Restoring canonical partition functions from imaginary chemical potential (1712.01515v1)

Abstract: Using GPGPU techniques and multi-precision calculation we developed the code to study QCD phase transition line in the canonical approach. The canonical approach is a powerful tool to investigate sign problem in Lattice QCD. The central part of the canonical approach is the fugacity expansion of the grand canonical partition functions. Canonical partition functions $Z_n(T)$ are coefficients of this expansion. Using various methods we study properties of $Z_n(T)$. At the last step we perform cubic spline for temperature dependence of $Z_n(T)$ at fixed $n$ and compute baryon number susceptibility $\chi_B/T^2$ as function of temperature.

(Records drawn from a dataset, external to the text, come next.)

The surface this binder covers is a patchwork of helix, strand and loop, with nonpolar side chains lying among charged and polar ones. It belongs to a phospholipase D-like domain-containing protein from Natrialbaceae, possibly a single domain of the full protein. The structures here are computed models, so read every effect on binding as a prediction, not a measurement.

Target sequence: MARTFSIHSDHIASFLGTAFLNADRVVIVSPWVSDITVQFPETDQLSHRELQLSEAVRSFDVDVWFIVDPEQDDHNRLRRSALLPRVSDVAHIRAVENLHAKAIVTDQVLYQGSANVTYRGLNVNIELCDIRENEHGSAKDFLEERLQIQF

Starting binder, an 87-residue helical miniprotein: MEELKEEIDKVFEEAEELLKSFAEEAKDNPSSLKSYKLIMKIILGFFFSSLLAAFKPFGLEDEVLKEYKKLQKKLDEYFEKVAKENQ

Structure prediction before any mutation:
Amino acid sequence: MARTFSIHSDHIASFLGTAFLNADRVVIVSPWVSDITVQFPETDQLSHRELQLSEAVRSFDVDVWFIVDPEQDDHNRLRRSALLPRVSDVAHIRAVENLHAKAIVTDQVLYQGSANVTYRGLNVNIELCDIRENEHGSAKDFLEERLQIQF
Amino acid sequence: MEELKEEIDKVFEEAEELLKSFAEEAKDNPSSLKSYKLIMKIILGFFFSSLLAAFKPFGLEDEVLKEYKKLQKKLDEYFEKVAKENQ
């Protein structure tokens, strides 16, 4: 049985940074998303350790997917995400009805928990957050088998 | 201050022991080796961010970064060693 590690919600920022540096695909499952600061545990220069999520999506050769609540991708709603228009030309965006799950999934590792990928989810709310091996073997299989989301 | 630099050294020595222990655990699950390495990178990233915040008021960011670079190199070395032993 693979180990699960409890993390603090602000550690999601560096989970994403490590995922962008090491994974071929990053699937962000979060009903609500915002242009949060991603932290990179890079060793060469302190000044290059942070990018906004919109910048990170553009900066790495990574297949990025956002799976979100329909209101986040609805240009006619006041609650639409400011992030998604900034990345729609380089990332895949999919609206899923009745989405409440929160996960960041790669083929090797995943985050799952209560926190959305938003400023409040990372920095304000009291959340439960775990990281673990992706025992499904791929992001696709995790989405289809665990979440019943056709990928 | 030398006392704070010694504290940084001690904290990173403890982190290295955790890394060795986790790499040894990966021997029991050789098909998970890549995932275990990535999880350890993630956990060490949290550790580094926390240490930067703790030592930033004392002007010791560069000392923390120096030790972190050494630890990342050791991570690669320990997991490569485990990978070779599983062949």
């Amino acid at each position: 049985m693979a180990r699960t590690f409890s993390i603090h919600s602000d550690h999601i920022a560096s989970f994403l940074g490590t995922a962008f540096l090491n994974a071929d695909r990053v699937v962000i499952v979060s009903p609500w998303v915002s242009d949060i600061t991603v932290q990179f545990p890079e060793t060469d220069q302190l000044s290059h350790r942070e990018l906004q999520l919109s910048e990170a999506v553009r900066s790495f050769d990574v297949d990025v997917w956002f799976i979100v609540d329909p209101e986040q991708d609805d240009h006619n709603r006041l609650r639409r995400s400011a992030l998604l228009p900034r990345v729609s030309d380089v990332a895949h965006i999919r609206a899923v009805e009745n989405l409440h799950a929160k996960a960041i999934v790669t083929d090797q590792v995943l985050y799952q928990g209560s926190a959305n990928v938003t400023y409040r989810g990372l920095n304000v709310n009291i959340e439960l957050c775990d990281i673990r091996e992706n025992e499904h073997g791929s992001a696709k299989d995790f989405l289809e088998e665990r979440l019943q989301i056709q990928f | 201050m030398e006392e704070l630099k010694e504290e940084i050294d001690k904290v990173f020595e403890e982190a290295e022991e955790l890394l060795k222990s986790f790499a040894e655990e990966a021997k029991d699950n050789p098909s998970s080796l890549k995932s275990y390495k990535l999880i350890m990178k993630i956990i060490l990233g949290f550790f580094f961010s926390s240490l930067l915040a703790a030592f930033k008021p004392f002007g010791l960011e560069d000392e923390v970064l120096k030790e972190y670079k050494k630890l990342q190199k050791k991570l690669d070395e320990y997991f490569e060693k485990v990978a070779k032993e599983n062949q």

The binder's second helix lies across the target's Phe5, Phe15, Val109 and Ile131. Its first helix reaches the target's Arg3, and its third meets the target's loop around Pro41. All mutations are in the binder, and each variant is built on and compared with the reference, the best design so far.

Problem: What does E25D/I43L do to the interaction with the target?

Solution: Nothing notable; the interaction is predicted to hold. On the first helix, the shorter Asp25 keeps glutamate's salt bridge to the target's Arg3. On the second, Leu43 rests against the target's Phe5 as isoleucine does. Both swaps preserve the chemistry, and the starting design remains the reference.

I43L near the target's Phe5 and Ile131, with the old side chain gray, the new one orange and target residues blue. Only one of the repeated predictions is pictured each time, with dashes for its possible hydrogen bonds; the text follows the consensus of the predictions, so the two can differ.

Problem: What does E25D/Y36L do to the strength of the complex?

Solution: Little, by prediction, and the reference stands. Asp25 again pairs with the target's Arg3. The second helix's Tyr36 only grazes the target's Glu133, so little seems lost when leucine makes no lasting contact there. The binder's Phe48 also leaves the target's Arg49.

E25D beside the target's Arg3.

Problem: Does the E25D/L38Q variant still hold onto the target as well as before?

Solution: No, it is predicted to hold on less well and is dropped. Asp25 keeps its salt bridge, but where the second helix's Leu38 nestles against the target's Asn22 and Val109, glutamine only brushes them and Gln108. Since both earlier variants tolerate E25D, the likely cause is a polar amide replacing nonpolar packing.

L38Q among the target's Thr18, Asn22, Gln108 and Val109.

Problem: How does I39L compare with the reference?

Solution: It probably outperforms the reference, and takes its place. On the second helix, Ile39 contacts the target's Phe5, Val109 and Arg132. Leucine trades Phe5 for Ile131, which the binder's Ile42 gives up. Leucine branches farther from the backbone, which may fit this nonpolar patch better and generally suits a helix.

After that we compute numerically $\partial\chi/ \partial T$ and restore crossover line in QCD phase diagram. We use improved Wilson fermions and Iwasaki gauge action on the $16^3 \times 4$ lattice with $m_{\pi}/m_{\rho} = 0.8$ as a sandbox to check the canonical approach. In this framework we obtain coefficient in parametrization of crossover line $T_c(\mu_B^2)=T_c\left(c-\kappa\, \mu_B^2/T_c^2\right)$ with $\kappa = -0.0453 \pm 0.0099$.